Amerika Birleşik Devletleri yabancı yatırımcıya rahat bir yatırım ortamı ile bütünleştirilmiş geniş pazarlar sunmaktadır. Devlet vergi kanunları, haksız rekabet, menkul kıymetlerin halka satışı, tüketicinin korunması, işçi ve göçmen hukuku, telif hakkı, marka ve patent, icra-iflas, gıda, eczacılık ürünleri, çevre ve kirlilik kontrolü yabancı yatırımcıyı ilgilendiren federal kanunlar kapsamına girmektedir.

ABD'de işletme kurmayı planlayan yatırımcıların yararlanabileceği belli federal ve eyalet iş teşvikleri ve yardımları bulunmaktadır. Örneğin, Ekonomik Kalkınma İdaresi, ABD Konut ve Kentsel Kalkınma İdaresi, yerel eyalet kalkınma kurumları ve yerel Ticaret Odaları ve Küçük Ölçekli İşletmeler İdaresi bu türden yardımlar sağlayan kuruluşlara örnek gösterilebilir.

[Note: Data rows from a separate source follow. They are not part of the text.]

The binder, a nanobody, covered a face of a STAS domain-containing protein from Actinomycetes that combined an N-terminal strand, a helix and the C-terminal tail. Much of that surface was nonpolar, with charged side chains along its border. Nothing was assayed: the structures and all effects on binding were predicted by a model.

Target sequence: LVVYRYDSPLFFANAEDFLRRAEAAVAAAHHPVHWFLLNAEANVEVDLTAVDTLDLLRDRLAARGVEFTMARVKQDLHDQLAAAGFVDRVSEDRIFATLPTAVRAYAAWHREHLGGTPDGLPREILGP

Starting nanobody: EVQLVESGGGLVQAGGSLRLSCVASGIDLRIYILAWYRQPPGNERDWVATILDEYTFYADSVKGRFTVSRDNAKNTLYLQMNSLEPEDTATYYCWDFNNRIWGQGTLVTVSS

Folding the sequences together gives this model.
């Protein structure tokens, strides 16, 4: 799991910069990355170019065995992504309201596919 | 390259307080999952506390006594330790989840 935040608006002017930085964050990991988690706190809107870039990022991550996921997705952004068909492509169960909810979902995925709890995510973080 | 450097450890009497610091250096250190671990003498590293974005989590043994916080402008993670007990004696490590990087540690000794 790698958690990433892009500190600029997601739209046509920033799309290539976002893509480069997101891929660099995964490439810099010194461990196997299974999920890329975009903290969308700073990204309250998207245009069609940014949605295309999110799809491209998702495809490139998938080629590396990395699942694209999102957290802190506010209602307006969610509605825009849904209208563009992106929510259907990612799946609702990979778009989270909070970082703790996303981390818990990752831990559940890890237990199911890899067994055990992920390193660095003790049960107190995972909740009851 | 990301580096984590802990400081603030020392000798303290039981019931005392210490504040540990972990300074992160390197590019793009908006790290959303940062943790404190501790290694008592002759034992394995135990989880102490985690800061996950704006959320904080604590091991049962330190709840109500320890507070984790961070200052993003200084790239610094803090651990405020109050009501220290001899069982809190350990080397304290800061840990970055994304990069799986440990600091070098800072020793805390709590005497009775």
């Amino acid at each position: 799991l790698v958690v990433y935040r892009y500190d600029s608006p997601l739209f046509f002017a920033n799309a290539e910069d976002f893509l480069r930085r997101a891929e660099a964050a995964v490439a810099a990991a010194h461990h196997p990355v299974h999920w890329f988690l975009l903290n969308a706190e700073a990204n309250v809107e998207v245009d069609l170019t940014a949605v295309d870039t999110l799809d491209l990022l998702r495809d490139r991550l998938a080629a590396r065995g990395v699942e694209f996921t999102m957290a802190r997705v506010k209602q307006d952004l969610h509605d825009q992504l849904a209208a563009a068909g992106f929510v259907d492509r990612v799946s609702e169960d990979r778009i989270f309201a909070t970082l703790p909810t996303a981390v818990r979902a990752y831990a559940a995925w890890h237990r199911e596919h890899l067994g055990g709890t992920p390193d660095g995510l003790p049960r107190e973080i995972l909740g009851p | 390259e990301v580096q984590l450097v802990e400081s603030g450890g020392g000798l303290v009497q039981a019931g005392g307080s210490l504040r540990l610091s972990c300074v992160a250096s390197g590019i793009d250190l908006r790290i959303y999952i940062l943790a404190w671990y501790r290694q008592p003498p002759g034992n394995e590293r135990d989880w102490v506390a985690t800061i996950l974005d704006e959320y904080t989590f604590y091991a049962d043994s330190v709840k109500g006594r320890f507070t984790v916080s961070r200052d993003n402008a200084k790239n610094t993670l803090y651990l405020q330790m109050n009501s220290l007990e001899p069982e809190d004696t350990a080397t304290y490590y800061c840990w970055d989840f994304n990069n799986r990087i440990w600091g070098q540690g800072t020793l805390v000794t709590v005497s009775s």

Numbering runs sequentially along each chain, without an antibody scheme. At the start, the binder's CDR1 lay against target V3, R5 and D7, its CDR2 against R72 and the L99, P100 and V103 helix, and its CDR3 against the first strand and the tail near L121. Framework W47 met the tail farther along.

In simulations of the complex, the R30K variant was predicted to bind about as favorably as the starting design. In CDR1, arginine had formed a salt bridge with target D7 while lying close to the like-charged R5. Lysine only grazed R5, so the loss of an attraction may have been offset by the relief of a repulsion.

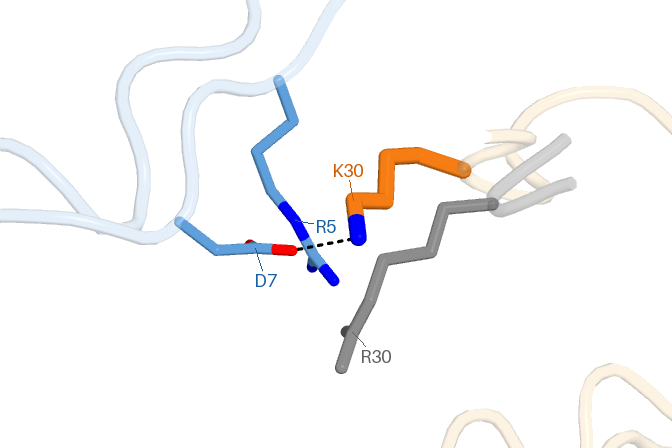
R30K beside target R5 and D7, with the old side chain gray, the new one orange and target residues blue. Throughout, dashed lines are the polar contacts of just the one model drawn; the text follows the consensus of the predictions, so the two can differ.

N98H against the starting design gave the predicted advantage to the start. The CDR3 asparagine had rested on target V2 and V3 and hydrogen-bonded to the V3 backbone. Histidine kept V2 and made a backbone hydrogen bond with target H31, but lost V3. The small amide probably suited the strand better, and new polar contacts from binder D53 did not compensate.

ABD, Türkiye dahil birçok ülkeyle ikili yatırımı ve ticareti teşvik etmek amacıyla çift taraflı anlaşmalar yapmıştır. Bu anlaşmalar genellikle ithalat ve ihracatı olumlu etkilemekle beraber, "en çok tercih edilen" ülke statüsünü de güçlendirmektedir. Bu anlaşmaların diğer faydalarının arasında iş atılımlarının, uluslararası kadro transferlerinin, uluslararası finansal, para ve bankacılık işlemlerinin kolaylaştırılması ve patentlerin, markaların ve telif haklarının korunması vardır. Yabancı yatırımcılar ABD'deki yatırımlarını gerçekleştirmeden önce bu tür anlaşmaların getirdiği imkanları ve kısıtlamaları gözden geçirmelidirler.

Amerika'da işyerleri kurulmuş oldukları eyaletin yasalarıyla yönetilir. Ticari kurumlar Anonim şirket ve limited şirket gibi değişik şekillerde işletilir. En uygun ticari kurum şekli seçiminde yabancı yatırımcı, firma sahibinin ve şirket ortaklarının şahsi sorumluluklarının sınırlanması, vergi yükümlülüğü, sektörel sınırlamalar, kar payı dağıtma şekilleri ve Amerikan göçmen hukuku şartlarını dikkate almalıdır. Karı en üst düzeye çıkarmak, yabancı firma sahibini bir takım sorumluluklardan korumak ve yabancı personelin Amerikan şirketine kolay transferini sağlamak için bu hususların dikkatle incelenmesi ve değerlendirilmesi gerekmektedir.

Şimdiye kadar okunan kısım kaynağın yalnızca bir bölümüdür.